Records
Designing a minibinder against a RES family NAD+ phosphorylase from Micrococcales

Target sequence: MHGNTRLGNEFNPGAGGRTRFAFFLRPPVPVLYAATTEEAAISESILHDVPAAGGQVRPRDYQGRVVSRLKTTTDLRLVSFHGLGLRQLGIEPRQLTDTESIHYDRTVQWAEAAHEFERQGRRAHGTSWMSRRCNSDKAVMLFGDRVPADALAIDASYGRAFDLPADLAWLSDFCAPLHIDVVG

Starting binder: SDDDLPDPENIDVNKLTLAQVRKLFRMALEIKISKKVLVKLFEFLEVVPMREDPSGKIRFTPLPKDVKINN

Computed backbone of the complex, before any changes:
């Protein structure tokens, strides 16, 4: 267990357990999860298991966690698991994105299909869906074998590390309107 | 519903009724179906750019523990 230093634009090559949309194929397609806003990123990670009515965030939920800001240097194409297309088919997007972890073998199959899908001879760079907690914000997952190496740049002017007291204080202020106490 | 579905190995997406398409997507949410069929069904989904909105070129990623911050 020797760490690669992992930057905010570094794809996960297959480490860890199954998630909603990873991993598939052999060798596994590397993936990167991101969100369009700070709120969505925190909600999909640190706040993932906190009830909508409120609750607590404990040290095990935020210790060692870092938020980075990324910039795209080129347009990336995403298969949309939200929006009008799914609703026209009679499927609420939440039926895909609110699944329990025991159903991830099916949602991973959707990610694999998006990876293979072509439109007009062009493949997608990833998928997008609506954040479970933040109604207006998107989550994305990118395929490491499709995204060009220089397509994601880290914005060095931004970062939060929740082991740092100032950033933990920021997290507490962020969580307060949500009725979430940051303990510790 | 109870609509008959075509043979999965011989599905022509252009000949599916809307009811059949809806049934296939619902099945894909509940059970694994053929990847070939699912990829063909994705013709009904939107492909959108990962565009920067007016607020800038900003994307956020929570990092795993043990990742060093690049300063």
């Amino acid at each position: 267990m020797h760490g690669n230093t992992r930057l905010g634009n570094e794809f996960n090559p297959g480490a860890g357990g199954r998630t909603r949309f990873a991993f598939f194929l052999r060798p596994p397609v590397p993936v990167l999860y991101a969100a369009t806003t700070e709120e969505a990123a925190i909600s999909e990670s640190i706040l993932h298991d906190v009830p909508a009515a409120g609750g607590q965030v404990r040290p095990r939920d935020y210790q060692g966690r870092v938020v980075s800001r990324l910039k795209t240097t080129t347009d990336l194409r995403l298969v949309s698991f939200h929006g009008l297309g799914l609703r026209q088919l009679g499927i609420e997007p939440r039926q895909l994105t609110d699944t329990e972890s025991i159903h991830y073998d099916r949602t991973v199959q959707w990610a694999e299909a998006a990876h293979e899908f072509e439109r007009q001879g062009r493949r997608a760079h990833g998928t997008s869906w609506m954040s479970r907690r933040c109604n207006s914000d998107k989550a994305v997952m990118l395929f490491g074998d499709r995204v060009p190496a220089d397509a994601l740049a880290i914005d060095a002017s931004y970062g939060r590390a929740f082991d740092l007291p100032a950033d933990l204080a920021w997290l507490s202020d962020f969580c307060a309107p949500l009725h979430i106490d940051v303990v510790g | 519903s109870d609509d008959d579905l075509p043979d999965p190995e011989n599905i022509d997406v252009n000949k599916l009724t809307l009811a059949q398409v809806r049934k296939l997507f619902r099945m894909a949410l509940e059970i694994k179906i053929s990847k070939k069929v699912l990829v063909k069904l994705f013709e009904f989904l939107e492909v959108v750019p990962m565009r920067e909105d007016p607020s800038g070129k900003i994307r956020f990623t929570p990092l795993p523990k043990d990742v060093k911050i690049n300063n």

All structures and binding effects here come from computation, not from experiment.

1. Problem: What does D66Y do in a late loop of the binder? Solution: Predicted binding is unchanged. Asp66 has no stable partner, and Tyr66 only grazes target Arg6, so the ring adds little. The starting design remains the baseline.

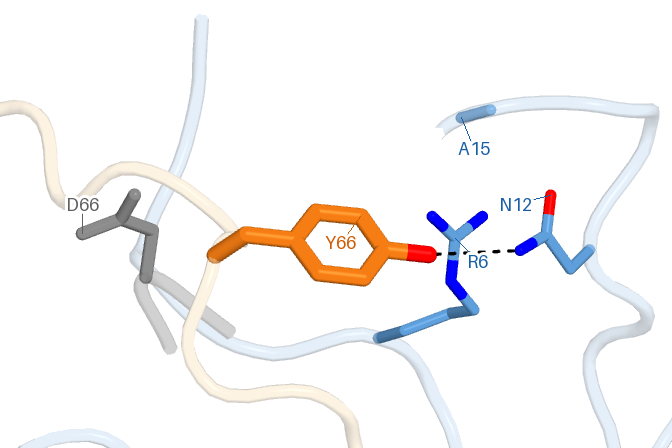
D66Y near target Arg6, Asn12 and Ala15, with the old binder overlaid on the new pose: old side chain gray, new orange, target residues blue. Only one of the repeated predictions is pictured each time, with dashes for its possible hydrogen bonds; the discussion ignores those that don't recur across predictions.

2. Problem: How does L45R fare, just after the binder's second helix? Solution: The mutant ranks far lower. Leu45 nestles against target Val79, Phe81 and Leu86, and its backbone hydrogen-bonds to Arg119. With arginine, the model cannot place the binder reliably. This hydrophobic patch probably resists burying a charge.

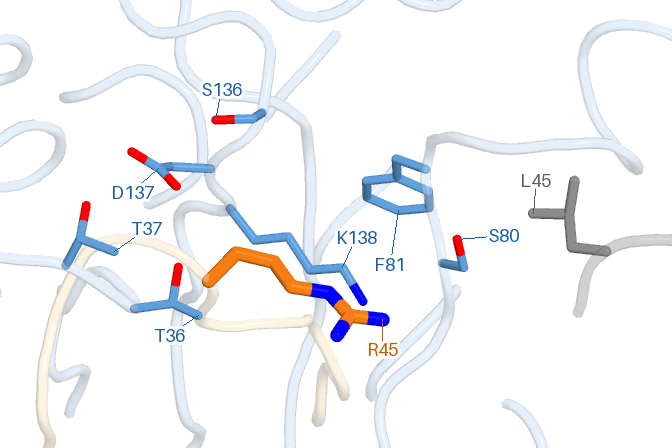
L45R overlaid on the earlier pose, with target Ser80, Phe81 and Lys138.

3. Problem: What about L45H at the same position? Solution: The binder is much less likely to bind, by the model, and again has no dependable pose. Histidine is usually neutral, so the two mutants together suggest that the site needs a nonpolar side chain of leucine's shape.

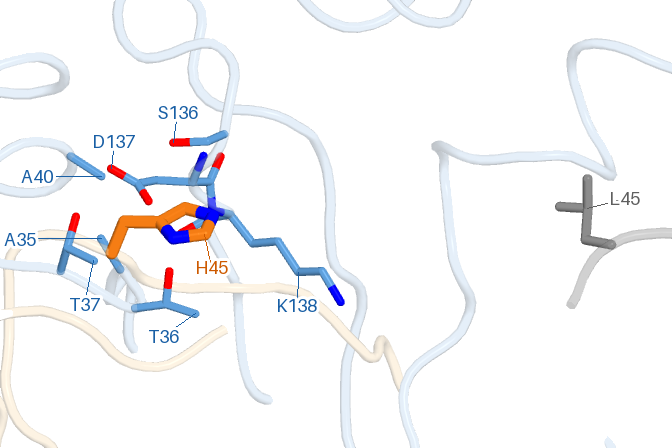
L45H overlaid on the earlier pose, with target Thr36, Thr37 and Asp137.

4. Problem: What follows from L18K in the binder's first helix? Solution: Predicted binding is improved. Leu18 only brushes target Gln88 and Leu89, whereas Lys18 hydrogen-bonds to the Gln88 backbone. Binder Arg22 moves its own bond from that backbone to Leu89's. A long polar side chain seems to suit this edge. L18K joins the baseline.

What this task involves
Set the pictures aside and reproduce exactly the lines above, from the line holding "L45R overlaid on" through the line holding "L45H overlaid on", both included, with nothing else.

Problem solution
L45R overlaid on the earlier pose, with target Ser80, Phe81 and Lys138.

3. Problem: What about L45H at the same position? Solution: The binder is much less likely to bind, by the model, and again has no dependable pose. Histidine is usually neutral, so the two mutants together suggest that the site needs a nonpolar side chain of leucine's shape.

L45H overlaid on the earlier pose, with target Thr36, Thr37 and Asp137.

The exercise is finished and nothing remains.